The year started strong for the single-family sector, but the current economic woes have dampened that optimism. The National Association of Realtors is now projecting a meager 1.1 percent increase for the 2020 calendar year. It predicts existing home sales will be down 15 percent and new construction starts down 11 percent for the year. On a positive note, mortgage interest rates may fall below 3 percent and that may expand the base of potential new homeowners.

Student Housing Outlook Optimistic

The student housing sector is more quickly impacted by economic shocks than other housing types. “Student housing differs from traditional multifamily in that every year is a lease up,” said Adler.

Meanwhile, there is still a great deal of uncertainty around what university enrollment will look like in the fall, and many of those decisions are being delayed until later this summer. What is known is that, in an effort to limit the spread of COVID-19, some universities are limiting their dormitory capacities. This will be a net positive for student housing providers as it is likely to increase demand. The overall performance of student housing is going to vary dramatically from school to school.

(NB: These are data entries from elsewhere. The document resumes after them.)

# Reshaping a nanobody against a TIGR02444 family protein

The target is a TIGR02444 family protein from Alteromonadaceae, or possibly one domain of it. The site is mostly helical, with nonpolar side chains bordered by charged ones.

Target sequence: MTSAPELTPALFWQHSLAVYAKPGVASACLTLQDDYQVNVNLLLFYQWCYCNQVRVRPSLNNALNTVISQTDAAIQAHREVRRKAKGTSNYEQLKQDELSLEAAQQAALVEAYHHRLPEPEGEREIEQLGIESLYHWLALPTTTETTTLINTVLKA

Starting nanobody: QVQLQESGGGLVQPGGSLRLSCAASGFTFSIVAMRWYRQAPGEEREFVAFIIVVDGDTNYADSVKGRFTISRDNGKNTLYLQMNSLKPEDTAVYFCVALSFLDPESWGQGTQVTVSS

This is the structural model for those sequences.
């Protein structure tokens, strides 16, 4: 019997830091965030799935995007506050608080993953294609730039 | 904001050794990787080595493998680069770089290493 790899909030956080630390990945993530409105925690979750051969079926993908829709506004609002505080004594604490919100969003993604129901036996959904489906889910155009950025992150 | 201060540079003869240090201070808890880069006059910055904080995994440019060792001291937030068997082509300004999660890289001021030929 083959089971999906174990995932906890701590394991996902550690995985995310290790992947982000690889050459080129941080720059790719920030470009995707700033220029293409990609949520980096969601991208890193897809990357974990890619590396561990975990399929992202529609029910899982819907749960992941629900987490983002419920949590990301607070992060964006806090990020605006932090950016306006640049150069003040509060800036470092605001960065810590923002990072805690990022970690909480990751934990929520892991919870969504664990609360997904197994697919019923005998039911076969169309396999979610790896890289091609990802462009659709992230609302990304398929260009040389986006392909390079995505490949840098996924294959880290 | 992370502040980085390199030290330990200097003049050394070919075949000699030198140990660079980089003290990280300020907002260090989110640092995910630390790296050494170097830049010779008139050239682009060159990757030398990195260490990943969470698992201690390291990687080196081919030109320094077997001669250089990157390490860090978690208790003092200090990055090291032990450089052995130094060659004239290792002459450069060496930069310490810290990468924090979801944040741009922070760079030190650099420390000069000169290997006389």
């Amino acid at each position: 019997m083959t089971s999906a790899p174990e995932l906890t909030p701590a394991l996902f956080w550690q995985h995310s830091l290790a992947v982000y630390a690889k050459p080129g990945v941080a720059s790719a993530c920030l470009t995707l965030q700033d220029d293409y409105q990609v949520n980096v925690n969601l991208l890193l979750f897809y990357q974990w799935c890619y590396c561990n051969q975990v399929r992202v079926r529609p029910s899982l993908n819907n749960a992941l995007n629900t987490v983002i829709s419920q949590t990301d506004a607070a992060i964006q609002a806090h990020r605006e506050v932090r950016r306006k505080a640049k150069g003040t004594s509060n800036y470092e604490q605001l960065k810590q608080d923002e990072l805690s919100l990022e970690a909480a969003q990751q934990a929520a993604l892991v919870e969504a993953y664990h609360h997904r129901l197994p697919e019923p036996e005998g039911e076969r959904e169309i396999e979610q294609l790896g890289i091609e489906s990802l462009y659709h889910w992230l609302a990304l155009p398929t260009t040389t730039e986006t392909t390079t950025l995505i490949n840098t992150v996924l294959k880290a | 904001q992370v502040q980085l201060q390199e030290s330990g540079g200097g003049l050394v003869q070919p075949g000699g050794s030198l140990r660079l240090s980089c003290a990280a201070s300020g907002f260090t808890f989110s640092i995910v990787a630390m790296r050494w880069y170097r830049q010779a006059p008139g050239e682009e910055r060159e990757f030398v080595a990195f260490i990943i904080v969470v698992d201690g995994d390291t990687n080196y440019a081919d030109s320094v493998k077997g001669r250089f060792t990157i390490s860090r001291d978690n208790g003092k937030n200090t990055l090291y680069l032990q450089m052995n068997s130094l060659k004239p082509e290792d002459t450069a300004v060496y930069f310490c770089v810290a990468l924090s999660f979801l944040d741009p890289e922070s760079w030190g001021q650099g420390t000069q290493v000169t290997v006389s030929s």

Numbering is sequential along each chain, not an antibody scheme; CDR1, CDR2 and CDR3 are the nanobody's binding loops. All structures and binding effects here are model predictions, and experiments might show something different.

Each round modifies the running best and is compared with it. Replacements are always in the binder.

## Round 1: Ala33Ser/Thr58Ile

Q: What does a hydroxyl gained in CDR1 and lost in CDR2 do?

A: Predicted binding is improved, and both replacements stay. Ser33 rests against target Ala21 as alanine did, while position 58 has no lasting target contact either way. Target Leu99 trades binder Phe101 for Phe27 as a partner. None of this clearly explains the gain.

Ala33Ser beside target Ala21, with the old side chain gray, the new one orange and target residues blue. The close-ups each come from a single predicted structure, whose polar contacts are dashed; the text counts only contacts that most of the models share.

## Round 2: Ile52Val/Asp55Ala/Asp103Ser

Senior Housing’s Short-Term Struggles 

According to Marcus and Millichap, there are 27,000 senior housing units currently under construction. This is a peak for the current cycle. That additional supply comes at a time when stabilized occupancy is already struggling and sat at 90.3 percent at the end of 2019. Absorption is still positive, however, the rate of new supply is outpacing current demand. The CDC reports nearly 62,000 Americans over the age of 75 have died from the coronavirus since February. As a result, senior housing has been more significantly impacted than other housing sectors as their residents are the most vulnerable.

The outlook is brighter in the long term. This is the year when half of the Baby Boom generation will have turned 65. The expansion of the senior population is expected to bring increased demand for senior housing. Yardi expects demand pressure to increase over the next few years leading to a favorable outlook after the current construction cycle winds down.


Andrew Kern is a senior research analyst for Yardi Matrix.